After 9.0 shipped, feedback was consistent: admins couldn't find the feature. The architecture is the problem — no appliance means no UI, so first-time users hit a blank page with no explanation. Engineering couldn't fix the underlying issue in 9.0. In 9.1, I turned that blank page into a step-by-step onboarding flow with pre-filled URLs, so admins could get set up without opening a single doc.

Select a step above

Outcomes & Reflection

vSAN Data Protection shipped as a native capability inside vSphere. No separate product to buy, no separate agent to deploy. Just protection inside the software admins were already running.

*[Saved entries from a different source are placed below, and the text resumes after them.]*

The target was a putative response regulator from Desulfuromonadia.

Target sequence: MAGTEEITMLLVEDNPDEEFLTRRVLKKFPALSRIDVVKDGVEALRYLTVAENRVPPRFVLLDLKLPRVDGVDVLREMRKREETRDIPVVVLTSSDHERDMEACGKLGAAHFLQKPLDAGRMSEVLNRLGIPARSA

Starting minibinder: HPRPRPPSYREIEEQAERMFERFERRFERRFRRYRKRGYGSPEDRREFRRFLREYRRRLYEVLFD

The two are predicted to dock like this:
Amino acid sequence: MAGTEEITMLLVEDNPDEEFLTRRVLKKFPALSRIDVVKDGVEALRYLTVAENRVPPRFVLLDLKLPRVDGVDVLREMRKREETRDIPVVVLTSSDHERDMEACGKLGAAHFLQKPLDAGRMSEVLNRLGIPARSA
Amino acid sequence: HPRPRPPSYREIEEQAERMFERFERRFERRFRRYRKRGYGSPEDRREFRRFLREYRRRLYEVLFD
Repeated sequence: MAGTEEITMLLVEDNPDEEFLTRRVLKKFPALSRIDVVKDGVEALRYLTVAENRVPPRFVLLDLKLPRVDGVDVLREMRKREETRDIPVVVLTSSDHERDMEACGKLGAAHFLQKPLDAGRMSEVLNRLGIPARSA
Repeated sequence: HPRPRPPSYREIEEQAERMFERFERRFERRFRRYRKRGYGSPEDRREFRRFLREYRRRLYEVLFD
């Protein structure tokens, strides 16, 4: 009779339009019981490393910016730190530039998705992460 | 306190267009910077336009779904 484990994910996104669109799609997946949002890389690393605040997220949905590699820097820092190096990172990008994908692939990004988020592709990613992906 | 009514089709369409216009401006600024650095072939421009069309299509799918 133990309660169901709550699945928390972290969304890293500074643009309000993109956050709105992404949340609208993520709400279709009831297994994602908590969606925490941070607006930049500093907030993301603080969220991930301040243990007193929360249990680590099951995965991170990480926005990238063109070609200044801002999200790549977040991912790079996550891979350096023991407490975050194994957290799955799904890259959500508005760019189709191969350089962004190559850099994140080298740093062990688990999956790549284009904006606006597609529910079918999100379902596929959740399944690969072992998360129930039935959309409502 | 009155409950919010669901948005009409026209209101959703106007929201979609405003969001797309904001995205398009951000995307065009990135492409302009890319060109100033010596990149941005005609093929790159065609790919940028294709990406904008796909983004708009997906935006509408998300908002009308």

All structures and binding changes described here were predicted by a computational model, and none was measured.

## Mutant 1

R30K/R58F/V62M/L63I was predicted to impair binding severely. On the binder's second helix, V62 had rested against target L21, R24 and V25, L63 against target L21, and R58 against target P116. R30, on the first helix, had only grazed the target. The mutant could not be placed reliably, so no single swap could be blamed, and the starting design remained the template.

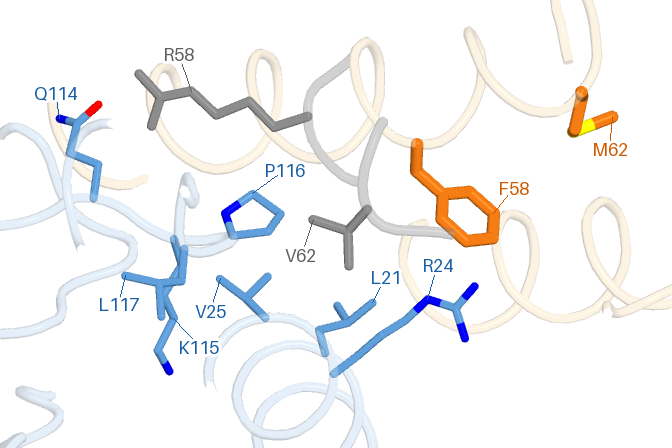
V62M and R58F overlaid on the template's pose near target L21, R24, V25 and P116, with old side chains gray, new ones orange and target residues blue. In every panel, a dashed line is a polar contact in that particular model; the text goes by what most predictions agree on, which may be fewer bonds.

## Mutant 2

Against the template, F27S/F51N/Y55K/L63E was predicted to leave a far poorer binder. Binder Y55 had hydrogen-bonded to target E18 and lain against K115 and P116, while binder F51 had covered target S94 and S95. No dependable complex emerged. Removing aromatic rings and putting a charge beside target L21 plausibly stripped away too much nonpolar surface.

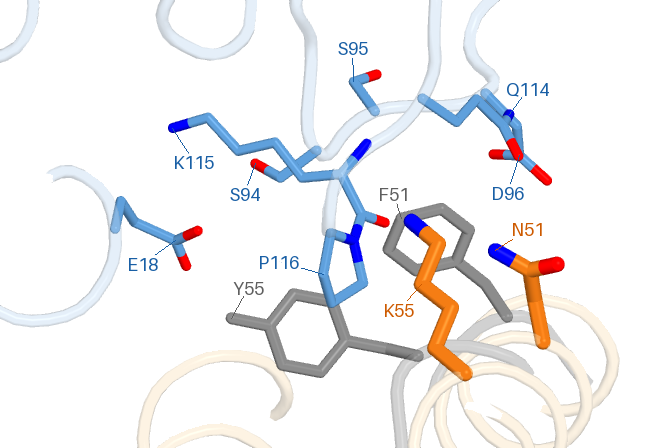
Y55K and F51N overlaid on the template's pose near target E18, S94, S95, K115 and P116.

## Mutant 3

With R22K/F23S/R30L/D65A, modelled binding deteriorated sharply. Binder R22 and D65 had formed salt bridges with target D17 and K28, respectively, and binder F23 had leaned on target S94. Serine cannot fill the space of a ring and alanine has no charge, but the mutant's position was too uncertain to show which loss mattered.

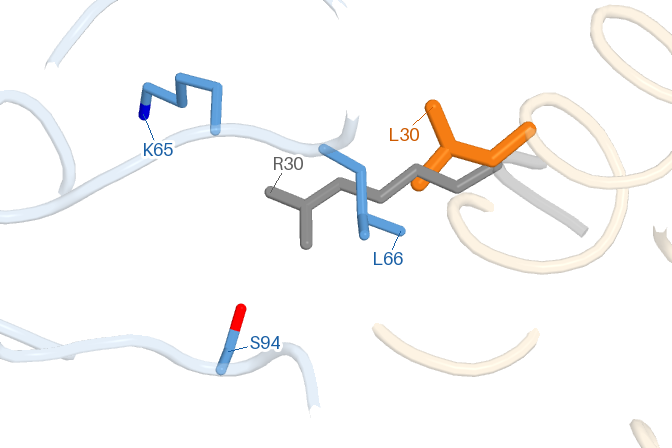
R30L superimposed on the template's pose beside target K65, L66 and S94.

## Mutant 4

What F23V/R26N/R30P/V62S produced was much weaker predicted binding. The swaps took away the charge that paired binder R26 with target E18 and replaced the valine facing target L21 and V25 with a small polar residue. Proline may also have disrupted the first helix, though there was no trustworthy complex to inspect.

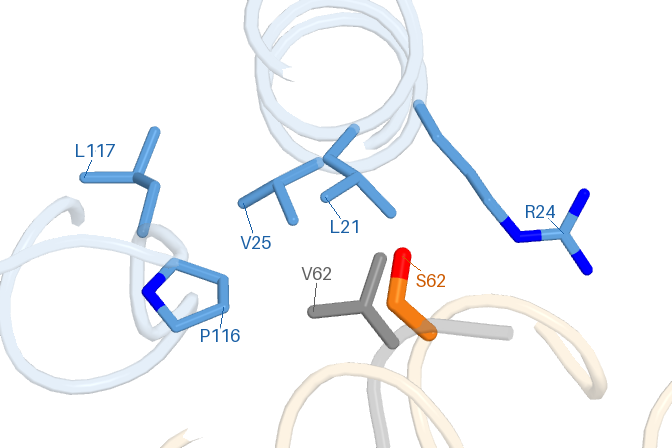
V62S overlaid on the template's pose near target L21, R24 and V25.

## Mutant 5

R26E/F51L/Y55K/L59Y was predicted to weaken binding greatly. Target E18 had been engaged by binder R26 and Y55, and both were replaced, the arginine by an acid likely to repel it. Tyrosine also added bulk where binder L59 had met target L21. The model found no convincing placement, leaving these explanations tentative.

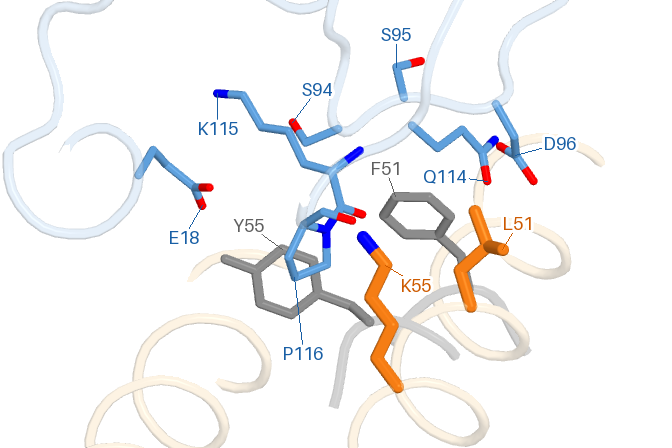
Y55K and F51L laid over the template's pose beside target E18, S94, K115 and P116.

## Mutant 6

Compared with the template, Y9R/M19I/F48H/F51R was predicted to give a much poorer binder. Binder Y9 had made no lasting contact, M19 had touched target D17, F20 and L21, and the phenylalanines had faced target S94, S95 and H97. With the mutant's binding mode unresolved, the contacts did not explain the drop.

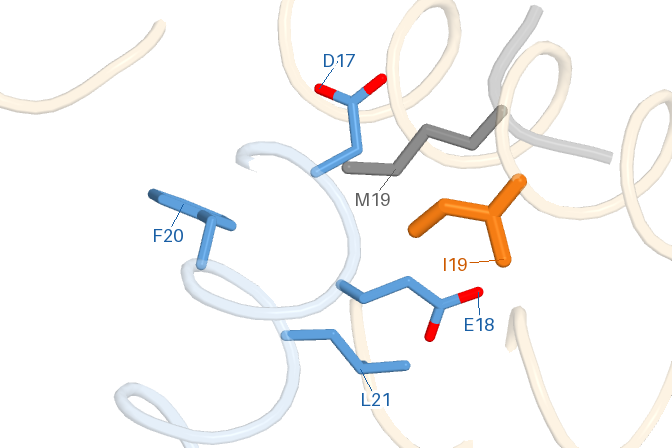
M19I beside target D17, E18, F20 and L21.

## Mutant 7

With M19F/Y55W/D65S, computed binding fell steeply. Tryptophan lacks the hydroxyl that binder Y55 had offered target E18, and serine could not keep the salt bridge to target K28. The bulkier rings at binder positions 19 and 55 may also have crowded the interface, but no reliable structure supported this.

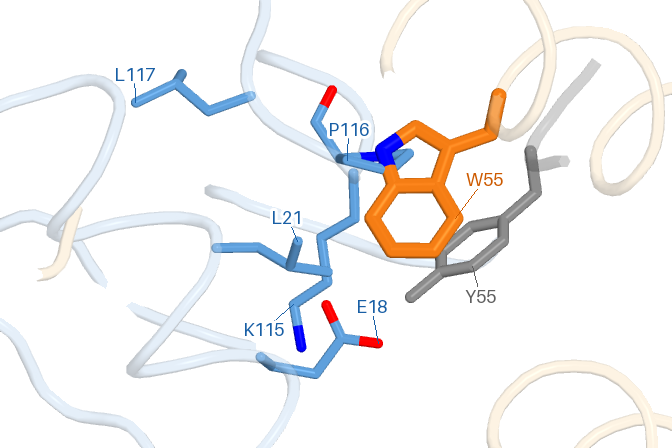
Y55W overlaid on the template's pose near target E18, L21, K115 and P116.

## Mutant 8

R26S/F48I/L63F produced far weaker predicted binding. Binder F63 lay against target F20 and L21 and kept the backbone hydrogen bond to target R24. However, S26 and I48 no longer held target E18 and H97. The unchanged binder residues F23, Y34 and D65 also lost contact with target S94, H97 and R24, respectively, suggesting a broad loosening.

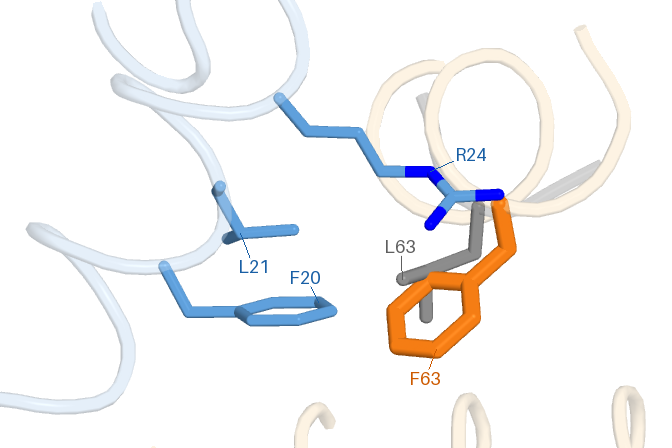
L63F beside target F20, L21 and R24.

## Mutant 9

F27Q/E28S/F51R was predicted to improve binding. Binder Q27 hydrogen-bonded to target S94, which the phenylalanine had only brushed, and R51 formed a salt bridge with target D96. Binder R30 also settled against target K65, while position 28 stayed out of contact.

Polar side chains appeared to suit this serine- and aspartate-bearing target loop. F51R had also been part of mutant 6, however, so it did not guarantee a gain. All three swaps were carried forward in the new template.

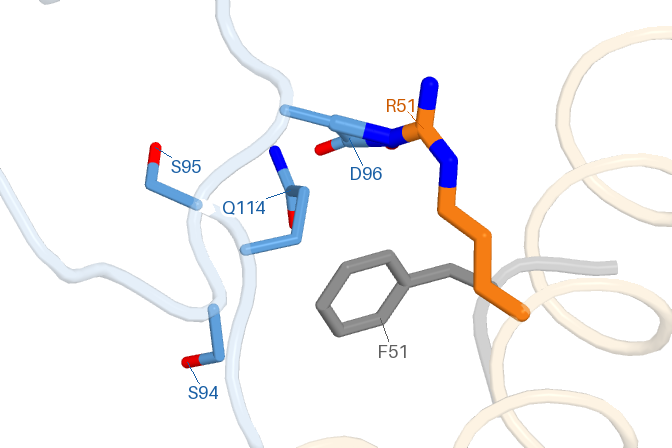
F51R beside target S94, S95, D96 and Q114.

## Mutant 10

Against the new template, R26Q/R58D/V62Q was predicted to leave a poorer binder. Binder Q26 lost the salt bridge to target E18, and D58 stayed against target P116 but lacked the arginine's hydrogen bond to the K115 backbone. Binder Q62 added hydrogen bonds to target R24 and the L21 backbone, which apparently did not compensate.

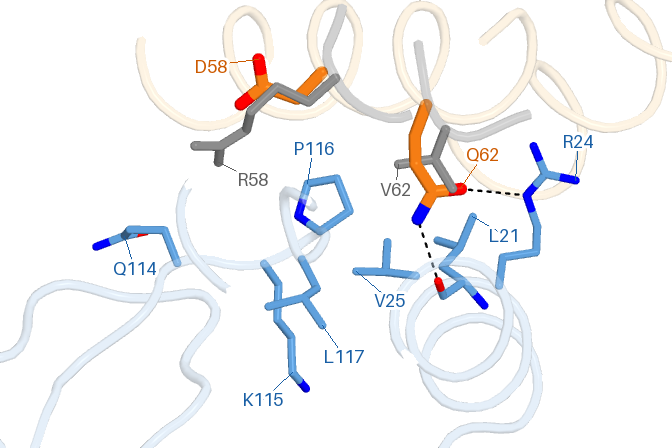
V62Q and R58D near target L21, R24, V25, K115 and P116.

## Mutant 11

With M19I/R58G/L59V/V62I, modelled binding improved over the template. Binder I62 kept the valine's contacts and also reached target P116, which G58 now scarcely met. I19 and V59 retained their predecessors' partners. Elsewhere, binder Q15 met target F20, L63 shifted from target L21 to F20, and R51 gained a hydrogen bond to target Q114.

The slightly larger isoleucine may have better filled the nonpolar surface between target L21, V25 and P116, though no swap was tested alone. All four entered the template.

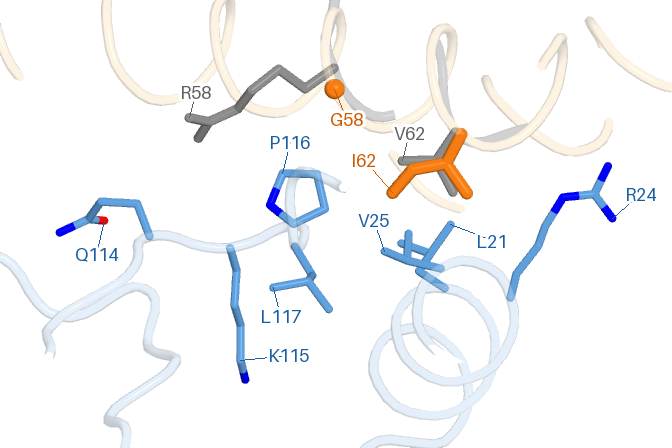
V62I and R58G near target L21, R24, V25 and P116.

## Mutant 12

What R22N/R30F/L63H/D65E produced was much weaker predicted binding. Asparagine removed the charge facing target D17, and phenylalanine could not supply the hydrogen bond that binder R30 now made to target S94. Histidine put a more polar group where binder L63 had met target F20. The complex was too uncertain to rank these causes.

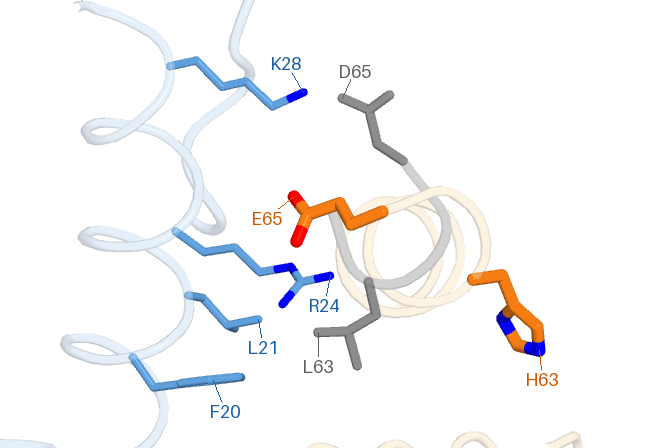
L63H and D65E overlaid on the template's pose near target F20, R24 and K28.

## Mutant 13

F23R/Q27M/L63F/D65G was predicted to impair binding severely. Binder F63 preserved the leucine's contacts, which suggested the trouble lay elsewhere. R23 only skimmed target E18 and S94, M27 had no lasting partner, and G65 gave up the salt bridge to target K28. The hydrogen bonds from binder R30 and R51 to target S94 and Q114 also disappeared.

The community response matched what we heard in research. Practitioners called out how it fit into their existing workflows without extra overhead. As the product team put it: "a way to protect data that is easy to use, efficient, and integrated right into the software they already know."

vSAN Data Protection in VMware Cloud Foundation — The Solution You Already Own
Phase 2 release — vSAN Data Protection in VMware Cloud Foundation

Looking back...

Designing this from scratch was the hardest and most rewarding thing I've done. Watching a rough Figma sketch become something infra admins actually rely on — that's the job.

None of this happened alone. My PM trusted my calls when the research was pointing somewhere unexpected. My manager and the broader UX team pushed back when I needed it and covered my blind spots. That kind of team is rare.

I came in curious and left with things that take time to build: domain depth, a sharper instinct for when research can shift a decision, and the confidence that comes from shipping something real. I'm ready for whatever comes next.